In one of my visits to the exhibition I went with an accomplished artist who travelled here specifically to see the exhibition -and hearing her insights on the use of color by Matisse was fascinating -in Still Life by Blue Jug that you show in your post, Matisse combines subtle complements of green and red to create a tension and energy…the viewer looking at the color green in a painting unconsciously will seek out its complement (of red).
The exhibition described in some accompanying text that Matisse was enthusiastically greeted by his local admirers at the train station when he made his only visit to San Francisco in 1930. I like to imagine that scene, and seeing him being greeted again so enthusiastically by museum-goers to the Legion today.
Loved your post, Diane… thinking about it all and being inspired all over again.. also loved reading again your superb account at Villa La Reve.
Warm regards,

Philip

Diane Dorrans Saeks said...

HELLO, KARENA AND KIRSTEN AND PHILIP-

Art lovers all!

I'm so glad you enjoyed this post.
Matisse …when in Paris I am quite consumed with finding his work (along with Delacroix and so many others, especially portraitists.

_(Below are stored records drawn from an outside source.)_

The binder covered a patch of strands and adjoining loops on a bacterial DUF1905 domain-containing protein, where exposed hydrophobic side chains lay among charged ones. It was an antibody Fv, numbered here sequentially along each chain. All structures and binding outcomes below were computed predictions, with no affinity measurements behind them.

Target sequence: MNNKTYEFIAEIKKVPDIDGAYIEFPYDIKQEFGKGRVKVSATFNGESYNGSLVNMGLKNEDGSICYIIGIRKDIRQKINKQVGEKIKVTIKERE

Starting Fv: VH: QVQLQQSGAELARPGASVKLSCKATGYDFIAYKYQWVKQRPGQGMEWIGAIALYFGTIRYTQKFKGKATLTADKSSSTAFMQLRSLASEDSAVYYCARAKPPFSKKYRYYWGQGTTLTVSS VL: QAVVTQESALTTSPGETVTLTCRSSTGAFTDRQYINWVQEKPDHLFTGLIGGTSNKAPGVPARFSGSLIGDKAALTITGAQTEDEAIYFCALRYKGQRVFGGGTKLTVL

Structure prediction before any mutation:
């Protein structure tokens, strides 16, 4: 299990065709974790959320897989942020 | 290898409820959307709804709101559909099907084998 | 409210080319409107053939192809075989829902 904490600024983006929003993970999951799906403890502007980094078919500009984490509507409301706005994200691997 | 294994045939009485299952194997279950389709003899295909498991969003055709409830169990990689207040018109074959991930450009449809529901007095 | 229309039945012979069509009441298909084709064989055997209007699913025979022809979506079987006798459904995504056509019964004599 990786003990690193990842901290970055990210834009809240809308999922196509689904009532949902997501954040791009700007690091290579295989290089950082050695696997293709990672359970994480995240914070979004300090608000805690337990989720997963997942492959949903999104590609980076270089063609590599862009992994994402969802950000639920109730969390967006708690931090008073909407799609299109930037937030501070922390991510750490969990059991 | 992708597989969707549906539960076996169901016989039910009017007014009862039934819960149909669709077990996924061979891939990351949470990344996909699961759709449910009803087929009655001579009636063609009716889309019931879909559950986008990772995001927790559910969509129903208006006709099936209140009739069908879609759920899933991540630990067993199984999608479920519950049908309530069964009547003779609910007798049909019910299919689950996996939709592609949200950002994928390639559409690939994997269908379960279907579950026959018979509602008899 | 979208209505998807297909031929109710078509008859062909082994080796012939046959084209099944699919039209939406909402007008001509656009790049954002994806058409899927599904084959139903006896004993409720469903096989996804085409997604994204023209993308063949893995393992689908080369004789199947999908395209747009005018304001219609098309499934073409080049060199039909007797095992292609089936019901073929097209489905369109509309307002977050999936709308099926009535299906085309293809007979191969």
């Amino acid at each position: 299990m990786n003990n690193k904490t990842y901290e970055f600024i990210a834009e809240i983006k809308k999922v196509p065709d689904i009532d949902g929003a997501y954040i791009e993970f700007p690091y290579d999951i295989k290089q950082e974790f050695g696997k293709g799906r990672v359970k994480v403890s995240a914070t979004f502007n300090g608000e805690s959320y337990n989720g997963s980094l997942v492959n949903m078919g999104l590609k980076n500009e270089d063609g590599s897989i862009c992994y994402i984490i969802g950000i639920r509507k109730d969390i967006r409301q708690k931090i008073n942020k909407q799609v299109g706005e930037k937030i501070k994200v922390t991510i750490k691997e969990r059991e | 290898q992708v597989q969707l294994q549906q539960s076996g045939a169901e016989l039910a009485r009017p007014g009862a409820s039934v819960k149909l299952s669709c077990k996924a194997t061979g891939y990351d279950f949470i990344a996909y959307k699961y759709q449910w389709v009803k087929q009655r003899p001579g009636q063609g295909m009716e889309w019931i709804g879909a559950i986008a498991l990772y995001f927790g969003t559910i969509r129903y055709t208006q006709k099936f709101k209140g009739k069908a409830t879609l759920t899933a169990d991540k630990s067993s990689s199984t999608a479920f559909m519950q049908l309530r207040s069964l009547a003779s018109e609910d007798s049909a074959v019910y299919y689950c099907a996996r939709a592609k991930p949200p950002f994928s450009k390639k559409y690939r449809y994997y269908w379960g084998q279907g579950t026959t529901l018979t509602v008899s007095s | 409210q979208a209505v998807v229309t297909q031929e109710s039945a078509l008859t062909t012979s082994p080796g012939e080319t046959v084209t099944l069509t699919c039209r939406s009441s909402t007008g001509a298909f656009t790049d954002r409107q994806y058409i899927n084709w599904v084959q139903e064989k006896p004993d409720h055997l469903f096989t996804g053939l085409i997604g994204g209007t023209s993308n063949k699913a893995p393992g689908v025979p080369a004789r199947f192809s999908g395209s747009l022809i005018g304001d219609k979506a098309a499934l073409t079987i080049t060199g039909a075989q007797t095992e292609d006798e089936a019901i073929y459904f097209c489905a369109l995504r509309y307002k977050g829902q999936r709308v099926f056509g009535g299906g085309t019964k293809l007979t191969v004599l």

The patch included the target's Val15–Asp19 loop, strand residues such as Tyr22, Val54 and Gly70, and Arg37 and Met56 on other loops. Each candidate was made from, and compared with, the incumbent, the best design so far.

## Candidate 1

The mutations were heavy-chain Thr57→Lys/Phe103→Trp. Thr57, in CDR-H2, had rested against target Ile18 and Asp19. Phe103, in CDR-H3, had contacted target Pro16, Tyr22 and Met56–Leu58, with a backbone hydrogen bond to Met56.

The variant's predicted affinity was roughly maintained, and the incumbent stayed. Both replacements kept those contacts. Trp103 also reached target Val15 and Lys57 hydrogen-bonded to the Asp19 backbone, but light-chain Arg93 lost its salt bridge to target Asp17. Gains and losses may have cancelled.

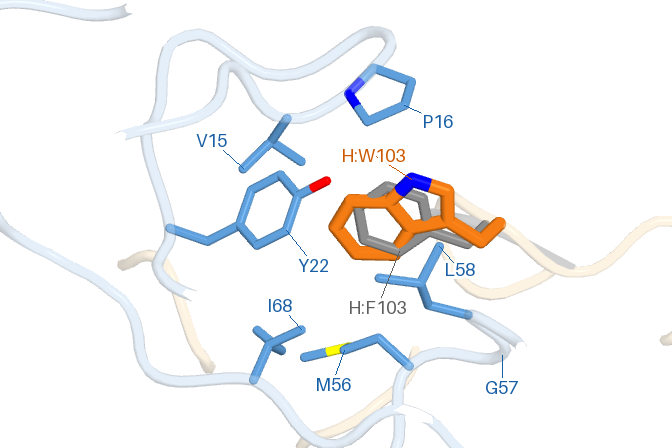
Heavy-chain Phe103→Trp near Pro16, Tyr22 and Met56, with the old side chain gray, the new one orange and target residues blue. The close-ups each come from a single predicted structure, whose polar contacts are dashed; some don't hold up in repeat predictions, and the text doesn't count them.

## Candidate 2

I always go to a museum to look at a specific work…a self-portrait by Albrecht Durer, or a less known work by Cezanne or Vermeer).
Philip--you are right that knowing Matisse's connection with the Stein family (all from San Francisco)…gives the paintings a new dimension.
My approach to viewing art…is to read a lot about the artist (Picasso…I am always reading about)…and then going to the museum armed with that background and texture. Then…I look at the paintings and respond to them as paintings…pure and direct and emotional…and then in the back of my head I think, 'that was painted at the time they first met' or 'that was painted during the war' or 'he painted this when they escaped to the chateau' or 'this is amazing as it has never been shown in a public exhibition before'…etc etc.Or that was influenced by his trip ro Morocco…etc.
Lots more great things to come…so stay close and be sure to keep in touch.
Philip…God speed. xx D

Sarah said...

Thanks for the overview. I would love to see this exhibit. Do you know if it is traveling elsewhere?